At the heart of this new paradigm must be a recognition that social and technological innovation is key to economic prosperity in the 21st century. Neoliberals tend to treat innovation as a "black box," believing it important but exogenous -- unable to be influenced or accelerated. Neo-Keynesians, in the meantime, appear to believe that subsidization and deployment alone will drive innovation.

Rather, a new economic paradigm for the 21st century must recognize innovation as an evolutionary process that takes place through complex interactions among firms, industries, entrepreneurs and institutions, and that one of the overarching goals of economic policy must be to create the institutional conditions for widespread technological change.

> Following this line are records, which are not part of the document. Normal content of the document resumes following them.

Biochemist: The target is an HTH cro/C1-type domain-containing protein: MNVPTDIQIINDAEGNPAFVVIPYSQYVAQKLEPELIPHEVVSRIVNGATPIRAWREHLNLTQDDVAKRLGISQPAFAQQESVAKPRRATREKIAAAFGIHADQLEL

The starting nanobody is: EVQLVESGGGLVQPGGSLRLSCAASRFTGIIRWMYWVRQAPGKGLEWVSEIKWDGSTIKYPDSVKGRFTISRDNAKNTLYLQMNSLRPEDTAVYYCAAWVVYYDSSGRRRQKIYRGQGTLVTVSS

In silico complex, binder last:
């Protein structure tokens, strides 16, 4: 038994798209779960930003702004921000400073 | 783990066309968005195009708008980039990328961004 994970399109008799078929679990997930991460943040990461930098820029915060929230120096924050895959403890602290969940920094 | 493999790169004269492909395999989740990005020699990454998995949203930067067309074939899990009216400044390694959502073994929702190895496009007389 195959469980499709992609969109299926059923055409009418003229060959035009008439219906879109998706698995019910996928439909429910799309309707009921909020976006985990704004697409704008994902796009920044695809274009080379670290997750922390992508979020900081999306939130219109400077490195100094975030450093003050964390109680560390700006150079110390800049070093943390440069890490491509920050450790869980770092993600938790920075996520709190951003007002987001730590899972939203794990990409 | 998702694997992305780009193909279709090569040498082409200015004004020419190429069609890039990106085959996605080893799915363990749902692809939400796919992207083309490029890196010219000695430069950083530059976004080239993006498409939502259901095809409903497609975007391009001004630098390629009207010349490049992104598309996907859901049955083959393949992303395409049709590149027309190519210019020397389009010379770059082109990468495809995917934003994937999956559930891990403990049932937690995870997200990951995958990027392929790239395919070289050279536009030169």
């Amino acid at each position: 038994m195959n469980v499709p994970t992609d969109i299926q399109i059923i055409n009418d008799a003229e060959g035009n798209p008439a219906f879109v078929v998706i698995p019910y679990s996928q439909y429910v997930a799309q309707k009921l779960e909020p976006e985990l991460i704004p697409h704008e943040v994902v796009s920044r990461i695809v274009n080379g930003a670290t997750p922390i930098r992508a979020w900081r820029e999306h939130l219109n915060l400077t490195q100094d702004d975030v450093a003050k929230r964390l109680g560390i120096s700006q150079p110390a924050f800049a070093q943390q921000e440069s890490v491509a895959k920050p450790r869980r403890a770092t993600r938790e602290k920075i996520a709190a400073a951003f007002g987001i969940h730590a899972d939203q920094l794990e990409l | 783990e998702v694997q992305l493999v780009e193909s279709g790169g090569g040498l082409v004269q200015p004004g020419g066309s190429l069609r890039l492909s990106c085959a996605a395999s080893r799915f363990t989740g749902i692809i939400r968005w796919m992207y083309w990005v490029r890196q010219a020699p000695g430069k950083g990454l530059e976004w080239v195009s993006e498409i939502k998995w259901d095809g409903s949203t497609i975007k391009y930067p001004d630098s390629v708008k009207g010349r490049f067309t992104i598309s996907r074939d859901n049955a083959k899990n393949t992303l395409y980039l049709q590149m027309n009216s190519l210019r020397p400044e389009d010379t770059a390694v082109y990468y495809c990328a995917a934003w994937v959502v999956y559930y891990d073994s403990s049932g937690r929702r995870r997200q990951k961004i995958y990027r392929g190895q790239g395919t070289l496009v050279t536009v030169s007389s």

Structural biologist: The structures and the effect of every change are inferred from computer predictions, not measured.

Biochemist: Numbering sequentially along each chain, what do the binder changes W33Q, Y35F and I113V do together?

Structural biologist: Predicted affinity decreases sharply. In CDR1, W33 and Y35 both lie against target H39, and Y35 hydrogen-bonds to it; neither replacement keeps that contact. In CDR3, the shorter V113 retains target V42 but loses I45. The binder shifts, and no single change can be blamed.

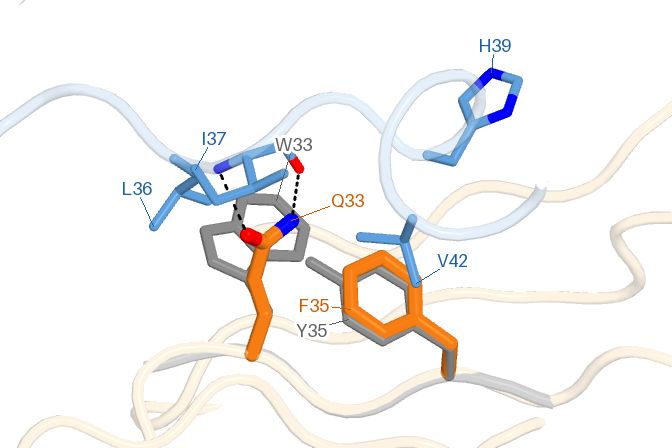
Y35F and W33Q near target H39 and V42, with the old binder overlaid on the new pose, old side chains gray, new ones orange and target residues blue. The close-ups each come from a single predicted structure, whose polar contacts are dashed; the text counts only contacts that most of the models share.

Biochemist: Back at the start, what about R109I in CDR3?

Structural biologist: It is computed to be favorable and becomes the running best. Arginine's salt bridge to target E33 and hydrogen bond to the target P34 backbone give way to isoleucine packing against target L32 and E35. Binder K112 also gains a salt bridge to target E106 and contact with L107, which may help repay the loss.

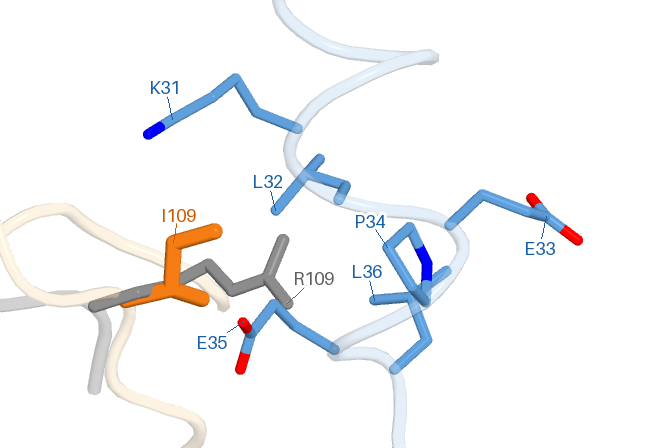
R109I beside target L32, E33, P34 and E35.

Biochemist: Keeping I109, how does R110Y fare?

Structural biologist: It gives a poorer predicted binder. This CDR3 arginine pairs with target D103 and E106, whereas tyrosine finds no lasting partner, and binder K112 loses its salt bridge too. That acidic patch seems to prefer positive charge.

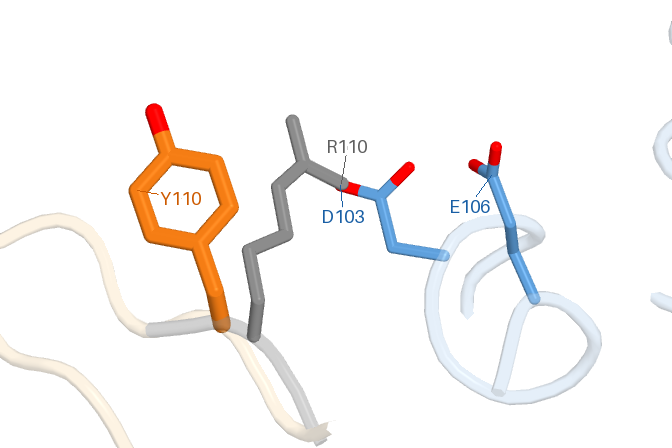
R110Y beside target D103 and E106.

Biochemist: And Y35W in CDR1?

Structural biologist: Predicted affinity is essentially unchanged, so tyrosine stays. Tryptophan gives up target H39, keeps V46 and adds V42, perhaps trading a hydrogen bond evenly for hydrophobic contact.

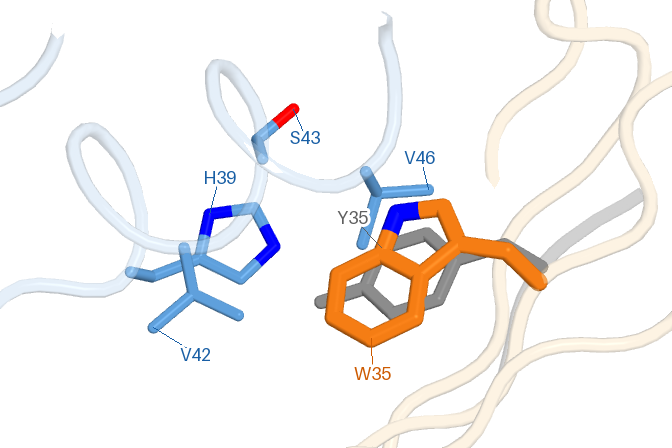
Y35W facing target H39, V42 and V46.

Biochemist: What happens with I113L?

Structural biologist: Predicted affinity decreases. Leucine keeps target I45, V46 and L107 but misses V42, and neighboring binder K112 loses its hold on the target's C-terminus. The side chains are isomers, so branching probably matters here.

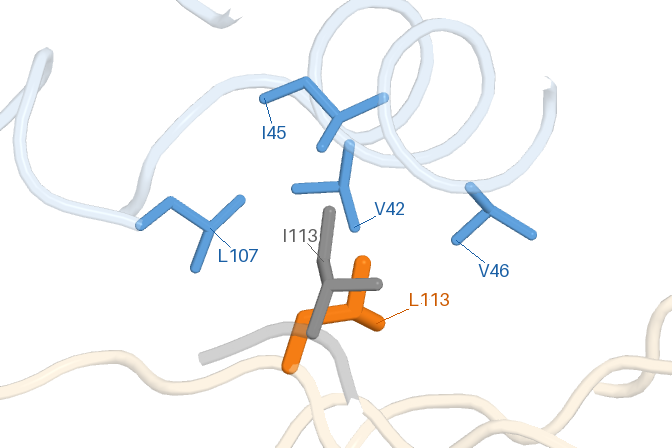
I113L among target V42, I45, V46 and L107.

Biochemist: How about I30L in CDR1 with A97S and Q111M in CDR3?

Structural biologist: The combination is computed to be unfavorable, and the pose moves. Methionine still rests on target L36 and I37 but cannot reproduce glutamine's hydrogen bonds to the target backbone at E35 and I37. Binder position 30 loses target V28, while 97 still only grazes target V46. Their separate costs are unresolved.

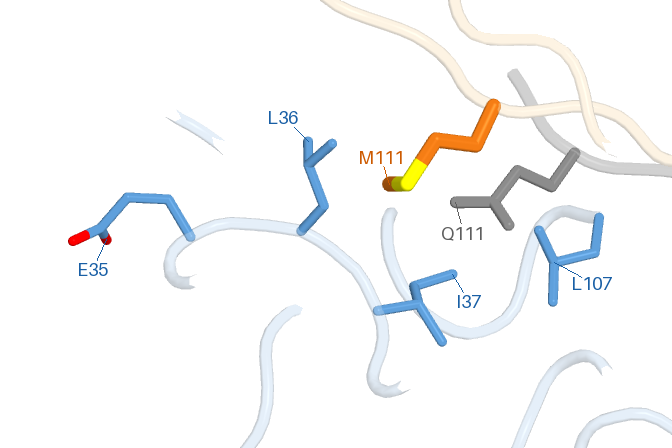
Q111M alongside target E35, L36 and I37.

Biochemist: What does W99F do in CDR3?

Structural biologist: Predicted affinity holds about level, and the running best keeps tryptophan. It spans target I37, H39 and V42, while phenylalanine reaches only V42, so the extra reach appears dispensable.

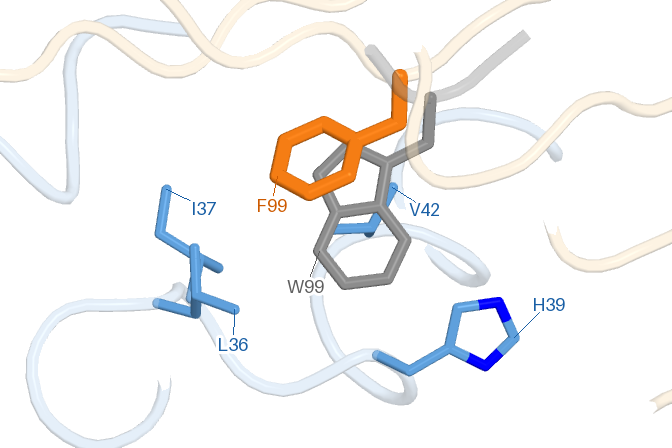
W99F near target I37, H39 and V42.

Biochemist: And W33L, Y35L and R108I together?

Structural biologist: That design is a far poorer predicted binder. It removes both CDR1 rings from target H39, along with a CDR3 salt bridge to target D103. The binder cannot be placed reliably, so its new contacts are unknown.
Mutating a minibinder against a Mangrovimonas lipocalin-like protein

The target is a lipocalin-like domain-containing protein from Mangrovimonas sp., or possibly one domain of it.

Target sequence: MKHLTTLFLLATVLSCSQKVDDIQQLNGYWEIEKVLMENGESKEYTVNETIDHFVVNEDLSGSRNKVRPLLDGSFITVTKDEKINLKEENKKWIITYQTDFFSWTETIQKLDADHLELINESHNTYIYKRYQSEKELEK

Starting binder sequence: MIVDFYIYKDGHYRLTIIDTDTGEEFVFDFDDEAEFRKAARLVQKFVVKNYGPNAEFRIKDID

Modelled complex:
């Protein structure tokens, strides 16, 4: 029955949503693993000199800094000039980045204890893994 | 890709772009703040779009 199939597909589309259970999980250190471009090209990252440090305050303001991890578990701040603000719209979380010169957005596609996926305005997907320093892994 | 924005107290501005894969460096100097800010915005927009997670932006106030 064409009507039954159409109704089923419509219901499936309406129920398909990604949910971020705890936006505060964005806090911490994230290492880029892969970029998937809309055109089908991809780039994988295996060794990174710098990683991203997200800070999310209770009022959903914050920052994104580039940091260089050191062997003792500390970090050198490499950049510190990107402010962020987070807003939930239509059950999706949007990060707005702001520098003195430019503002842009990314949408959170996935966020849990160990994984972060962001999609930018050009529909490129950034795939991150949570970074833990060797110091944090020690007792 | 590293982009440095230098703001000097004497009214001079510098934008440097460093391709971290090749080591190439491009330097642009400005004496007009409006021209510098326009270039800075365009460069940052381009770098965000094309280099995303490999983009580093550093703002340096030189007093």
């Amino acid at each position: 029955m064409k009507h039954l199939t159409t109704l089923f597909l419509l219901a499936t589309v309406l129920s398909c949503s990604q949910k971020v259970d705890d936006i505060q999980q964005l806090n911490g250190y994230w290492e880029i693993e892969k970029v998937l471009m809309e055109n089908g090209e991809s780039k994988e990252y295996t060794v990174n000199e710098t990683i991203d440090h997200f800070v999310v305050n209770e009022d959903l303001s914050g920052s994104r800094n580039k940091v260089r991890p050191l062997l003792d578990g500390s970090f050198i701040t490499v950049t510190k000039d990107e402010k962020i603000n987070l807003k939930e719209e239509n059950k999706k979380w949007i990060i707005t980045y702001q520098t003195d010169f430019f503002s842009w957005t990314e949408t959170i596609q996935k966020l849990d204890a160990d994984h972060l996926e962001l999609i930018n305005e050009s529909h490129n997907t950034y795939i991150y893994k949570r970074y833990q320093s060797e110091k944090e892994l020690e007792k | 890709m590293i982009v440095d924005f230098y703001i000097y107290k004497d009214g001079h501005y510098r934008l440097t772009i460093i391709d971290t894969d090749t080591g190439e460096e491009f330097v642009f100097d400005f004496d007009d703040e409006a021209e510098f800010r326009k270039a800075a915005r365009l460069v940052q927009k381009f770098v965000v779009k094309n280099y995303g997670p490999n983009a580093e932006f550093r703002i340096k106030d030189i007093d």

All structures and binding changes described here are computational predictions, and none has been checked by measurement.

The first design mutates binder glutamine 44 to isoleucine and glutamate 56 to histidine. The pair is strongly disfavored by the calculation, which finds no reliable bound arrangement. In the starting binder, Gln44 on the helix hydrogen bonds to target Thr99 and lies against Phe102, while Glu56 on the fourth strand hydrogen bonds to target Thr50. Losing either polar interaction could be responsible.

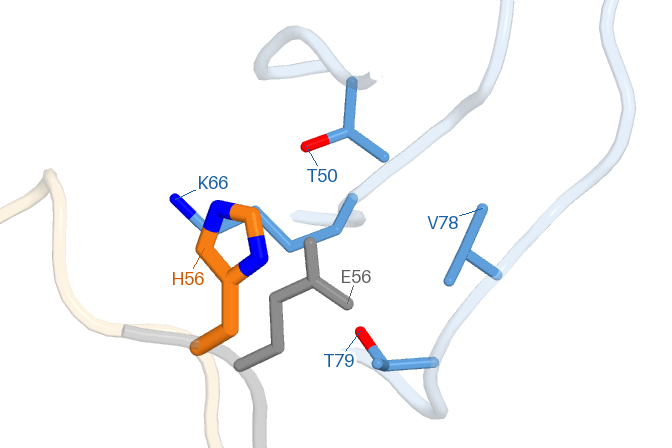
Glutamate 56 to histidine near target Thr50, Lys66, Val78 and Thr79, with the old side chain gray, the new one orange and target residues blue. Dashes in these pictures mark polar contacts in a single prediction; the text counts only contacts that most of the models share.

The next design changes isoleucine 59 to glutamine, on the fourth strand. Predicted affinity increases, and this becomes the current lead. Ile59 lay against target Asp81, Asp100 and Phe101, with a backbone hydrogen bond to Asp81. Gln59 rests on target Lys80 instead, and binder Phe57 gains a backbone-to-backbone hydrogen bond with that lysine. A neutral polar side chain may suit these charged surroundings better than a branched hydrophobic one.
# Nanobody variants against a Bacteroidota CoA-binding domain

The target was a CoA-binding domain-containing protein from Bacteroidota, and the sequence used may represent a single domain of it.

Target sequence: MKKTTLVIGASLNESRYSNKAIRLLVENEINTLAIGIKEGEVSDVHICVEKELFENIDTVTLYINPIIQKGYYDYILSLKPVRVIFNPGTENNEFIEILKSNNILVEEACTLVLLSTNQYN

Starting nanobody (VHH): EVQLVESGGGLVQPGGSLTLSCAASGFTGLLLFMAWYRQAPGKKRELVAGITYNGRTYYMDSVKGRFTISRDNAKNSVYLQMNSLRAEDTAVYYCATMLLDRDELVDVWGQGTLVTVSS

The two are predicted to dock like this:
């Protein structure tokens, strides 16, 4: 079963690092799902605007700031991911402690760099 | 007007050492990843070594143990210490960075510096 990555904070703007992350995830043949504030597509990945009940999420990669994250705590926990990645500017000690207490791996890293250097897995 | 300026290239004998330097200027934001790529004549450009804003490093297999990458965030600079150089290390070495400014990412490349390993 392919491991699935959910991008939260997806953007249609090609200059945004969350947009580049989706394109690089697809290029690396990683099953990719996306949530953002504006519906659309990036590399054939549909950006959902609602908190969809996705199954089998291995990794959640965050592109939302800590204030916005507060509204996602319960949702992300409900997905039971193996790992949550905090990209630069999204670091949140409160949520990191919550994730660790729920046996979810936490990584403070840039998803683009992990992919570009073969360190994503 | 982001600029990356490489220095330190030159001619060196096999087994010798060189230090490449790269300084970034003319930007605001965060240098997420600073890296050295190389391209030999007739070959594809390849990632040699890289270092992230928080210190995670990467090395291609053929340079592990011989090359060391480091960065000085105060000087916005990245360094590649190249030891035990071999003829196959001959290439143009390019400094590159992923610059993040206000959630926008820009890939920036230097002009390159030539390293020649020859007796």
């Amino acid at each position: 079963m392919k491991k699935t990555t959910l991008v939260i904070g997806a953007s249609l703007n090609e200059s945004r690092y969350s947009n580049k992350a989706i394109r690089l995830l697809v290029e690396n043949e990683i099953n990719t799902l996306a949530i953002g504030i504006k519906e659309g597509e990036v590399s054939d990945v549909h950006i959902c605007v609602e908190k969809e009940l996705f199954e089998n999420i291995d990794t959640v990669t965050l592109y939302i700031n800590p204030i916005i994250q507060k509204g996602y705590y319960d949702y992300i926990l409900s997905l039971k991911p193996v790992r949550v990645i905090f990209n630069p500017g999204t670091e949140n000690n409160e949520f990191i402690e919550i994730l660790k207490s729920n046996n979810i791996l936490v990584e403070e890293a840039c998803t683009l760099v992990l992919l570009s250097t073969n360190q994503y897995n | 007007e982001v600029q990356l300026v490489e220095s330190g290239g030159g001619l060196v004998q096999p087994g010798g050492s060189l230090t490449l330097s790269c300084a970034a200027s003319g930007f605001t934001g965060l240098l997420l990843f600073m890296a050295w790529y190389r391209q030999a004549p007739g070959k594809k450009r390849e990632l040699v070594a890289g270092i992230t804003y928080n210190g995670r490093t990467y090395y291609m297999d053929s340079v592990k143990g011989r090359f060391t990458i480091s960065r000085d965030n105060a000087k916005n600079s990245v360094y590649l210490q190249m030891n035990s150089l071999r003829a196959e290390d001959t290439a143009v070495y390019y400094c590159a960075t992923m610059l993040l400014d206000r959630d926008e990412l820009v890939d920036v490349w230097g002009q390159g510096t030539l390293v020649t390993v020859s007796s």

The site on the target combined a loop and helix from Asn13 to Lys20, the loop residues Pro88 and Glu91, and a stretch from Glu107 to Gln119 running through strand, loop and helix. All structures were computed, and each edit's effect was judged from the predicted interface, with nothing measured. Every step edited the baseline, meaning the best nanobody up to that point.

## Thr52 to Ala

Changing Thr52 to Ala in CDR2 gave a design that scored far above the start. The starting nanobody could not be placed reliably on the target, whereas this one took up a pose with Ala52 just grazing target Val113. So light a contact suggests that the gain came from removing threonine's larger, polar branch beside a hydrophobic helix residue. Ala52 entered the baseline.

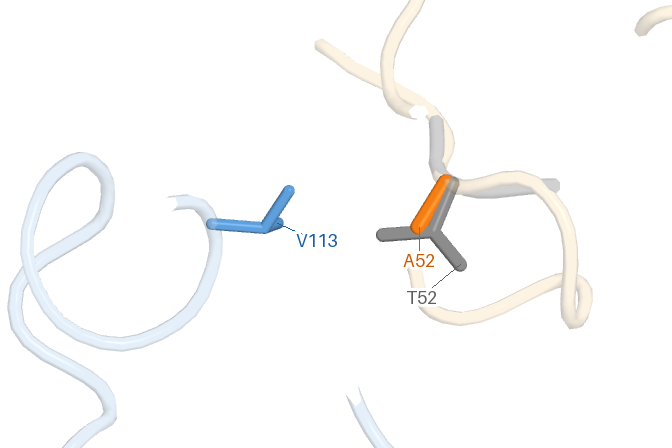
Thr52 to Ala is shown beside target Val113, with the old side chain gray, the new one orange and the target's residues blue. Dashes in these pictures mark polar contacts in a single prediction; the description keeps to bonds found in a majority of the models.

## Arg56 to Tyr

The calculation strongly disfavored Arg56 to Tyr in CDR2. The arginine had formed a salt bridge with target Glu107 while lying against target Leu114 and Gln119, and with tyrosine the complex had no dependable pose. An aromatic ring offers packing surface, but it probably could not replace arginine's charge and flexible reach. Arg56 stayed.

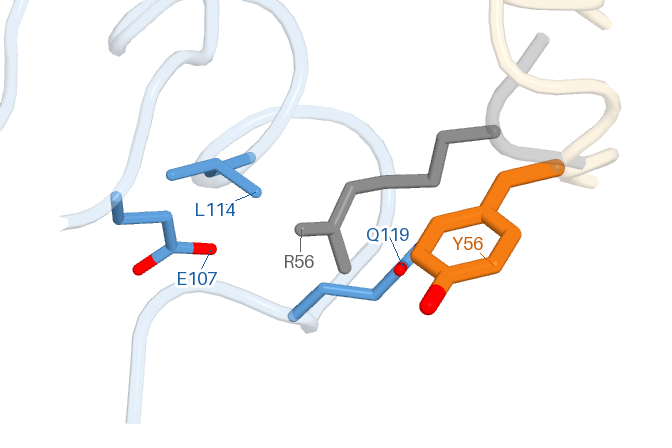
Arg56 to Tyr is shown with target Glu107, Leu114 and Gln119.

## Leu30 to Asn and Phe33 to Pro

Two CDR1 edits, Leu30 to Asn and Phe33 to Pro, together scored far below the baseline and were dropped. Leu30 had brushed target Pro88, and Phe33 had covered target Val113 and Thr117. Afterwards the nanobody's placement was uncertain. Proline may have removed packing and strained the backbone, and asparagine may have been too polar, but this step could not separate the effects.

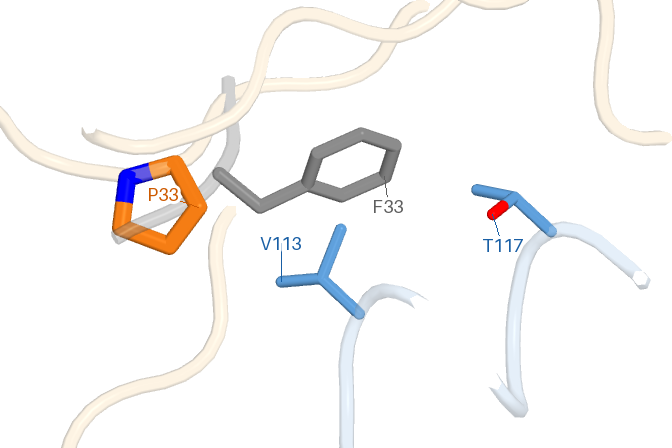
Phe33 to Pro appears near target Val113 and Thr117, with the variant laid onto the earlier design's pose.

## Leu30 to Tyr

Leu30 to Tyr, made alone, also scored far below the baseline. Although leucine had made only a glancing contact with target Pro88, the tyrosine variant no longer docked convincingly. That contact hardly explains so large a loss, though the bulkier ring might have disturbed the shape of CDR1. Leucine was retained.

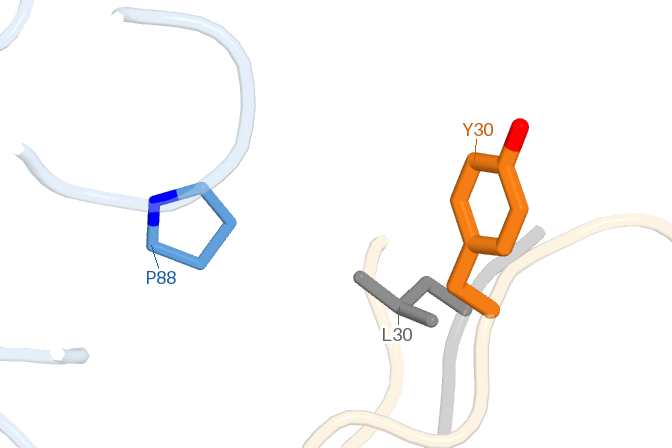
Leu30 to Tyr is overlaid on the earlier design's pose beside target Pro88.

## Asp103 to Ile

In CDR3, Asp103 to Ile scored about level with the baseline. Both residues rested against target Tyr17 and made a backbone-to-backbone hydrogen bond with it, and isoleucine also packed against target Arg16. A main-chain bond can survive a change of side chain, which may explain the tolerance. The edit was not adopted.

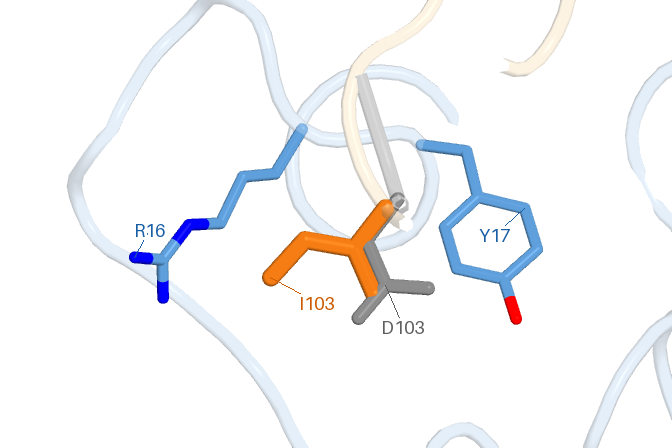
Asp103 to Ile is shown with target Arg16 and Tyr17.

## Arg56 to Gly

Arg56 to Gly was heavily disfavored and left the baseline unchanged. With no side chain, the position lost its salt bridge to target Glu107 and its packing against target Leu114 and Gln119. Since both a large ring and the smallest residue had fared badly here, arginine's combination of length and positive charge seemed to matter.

Indeed, it is this active and evolving partnership between national governments, EU institutions, academia, private industry and entrepreneurs that has led to the development of new breakthrough technologies that drove waves of past economic prosperity. These technologies were too risky for the private sector to create or adopt on their own, and proactive government investments in education, infrastructure and technology catalyzed private sector innovation and helped steer private investment into more productive activities.

Exorcising the Specters at the Feast

Needless to say, however, technological change is necessary but not sufficient. In the years to come, Europe will also need to address some of the fundamental socio-economic and fiscal imbalances that lie at the heart of the current crisis, as well as developing new institutional frameworks to govern financial markets, prevent future crises and direct capital to where it's most needed.

Thus, as Anthony Giddens correctly observed, under these unprecedented conditions of crisis, "active industrial policy and planning" -- long considered a dirty words among Europe's ruling elite -- are due for rehabilitation. This issue will be addressed in more detail as we progress in our analysis over the next couple of weeks.

For now, it's becoming increasingly clear that Europe should abandon both the neoliberal politics of austerity and the neo-Keynesian politics of profligacy, embracing instead an ambitious new economic paradigm geared towards creativity, innovation and transformation.

Only by defeating the two zombie ideologies of the 20th century can Europe begin to exorcise the two great specters of the 21st.